In a recent hospital case in which Mr. Maisel represented the debtors, the Ninth Circuit’s opinion provides guidance on the dividing line between compensation and recovery. See Gardens Regional Hospital. and Med. Center Liquidating Trust v. California (In re Gardens Regional Hosp. and Med. Center, Inc.), 975 F.3d 926 (9th Cir. 2020). Garden Regional was concerned about whether the state could recover two of the debtor’s obligations – (i) hospital quality assurance (“HQA”) fees and (ii) fee-for-service obligations – from state payments to the debtor for additional HQA payments under the state Medicaid program, Medi-Cal. The bankruptcy court, while citing our Business Journal in a footnote, found that whether the vendor agreement was a contract or a license, the fees and liability arose out of the same transaction or same occurrence. Gardens Regional, 569 BR 788, 799 (Bankr. CD Cal. 2017).
The Ninth Circuit confirmed in part and reversed in part.

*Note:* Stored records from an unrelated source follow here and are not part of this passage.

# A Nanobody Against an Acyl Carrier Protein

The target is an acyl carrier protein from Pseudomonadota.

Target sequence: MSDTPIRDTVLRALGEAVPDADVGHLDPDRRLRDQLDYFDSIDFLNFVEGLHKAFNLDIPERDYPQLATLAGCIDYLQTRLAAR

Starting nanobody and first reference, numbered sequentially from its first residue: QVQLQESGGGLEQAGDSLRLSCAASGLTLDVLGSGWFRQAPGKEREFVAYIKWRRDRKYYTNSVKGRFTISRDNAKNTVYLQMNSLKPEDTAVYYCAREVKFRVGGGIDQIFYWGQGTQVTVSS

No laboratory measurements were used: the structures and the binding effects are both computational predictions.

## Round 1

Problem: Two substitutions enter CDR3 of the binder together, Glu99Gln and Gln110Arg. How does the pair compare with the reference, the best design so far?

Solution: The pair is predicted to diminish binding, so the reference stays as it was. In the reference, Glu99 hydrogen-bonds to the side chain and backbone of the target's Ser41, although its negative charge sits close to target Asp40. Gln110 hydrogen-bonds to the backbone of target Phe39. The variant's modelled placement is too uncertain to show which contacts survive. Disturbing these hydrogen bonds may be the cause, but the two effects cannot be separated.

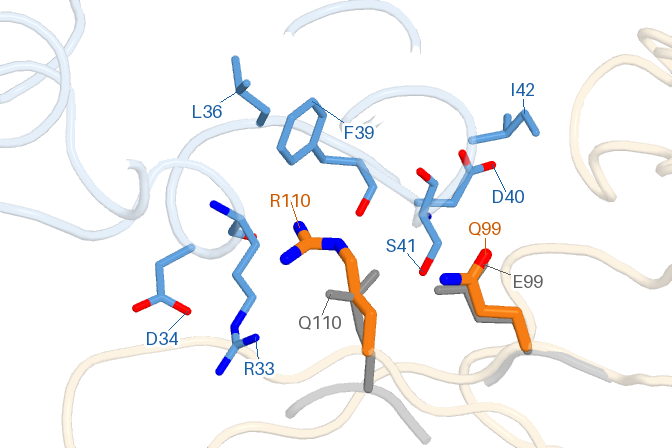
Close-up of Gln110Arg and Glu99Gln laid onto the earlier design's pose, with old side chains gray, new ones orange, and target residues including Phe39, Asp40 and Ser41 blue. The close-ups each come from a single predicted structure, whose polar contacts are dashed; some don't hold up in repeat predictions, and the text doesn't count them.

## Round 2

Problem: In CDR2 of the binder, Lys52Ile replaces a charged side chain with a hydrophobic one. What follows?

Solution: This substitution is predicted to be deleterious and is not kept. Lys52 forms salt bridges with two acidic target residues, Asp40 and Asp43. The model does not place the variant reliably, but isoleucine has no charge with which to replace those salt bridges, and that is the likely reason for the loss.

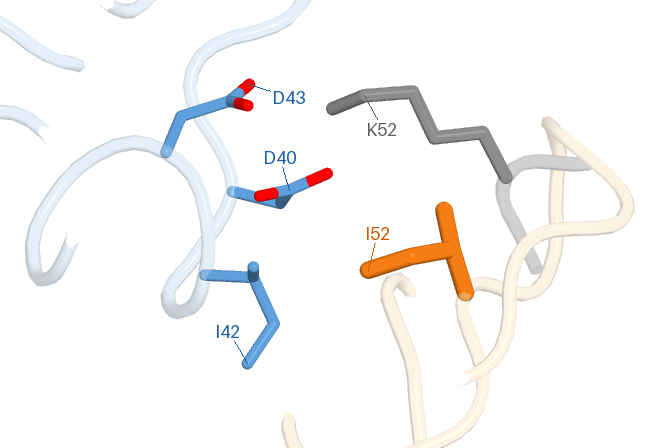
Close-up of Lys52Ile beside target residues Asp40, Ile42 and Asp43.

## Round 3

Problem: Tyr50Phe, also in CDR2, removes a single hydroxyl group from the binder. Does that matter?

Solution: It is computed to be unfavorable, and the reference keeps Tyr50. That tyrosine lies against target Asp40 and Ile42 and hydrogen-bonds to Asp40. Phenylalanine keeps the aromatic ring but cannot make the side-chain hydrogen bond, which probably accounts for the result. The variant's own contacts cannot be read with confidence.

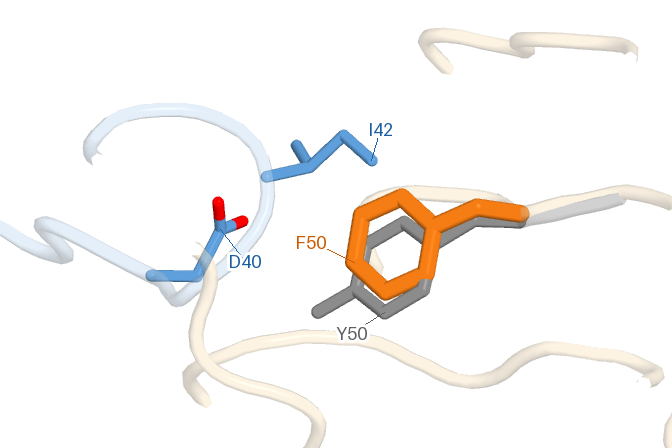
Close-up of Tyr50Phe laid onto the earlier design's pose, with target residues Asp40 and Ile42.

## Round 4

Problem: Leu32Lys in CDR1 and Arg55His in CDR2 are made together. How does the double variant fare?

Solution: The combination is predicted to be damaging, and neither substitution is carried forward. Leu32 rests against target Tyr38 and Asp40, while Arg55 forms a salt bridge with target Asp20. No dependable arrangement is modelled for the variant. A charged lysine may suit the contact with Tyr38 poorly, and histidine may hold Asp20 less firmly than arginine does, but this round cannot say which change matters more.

The court agreed that HQA’s unpaid fees had the necessary logical relationship to HQA’s additional payments to characterize them as arising from the same transaction for purposes of recovery. With respect to fee-for-service obligations, however, the Ninth Circuit concluded that there was no logical relationship. In that decision, the Court found that to be considered a recovery, the deduction of costs must be based on ties beyond the mere assertion of a legal right to make the deduction. 975 F.3d at 939. Moreover, the mention of such a right in a contract, without more, does not establish that the deduction is in fact a recovery. Identifier. 940. The mere fact that the two countervailing obligations were somehow anchored in the parties’ contract is not, in itself, sufficient to establish the required legal relationship. Identifier.
While the long-term impact of Garden Regional and other recent health care cases remains to be seen, they give health care bankruptcy practitioners advice on critical and recurring issues — and perhaps hope They say that health care debtors will be able to get relief from bankruptcy over the objection of government payors.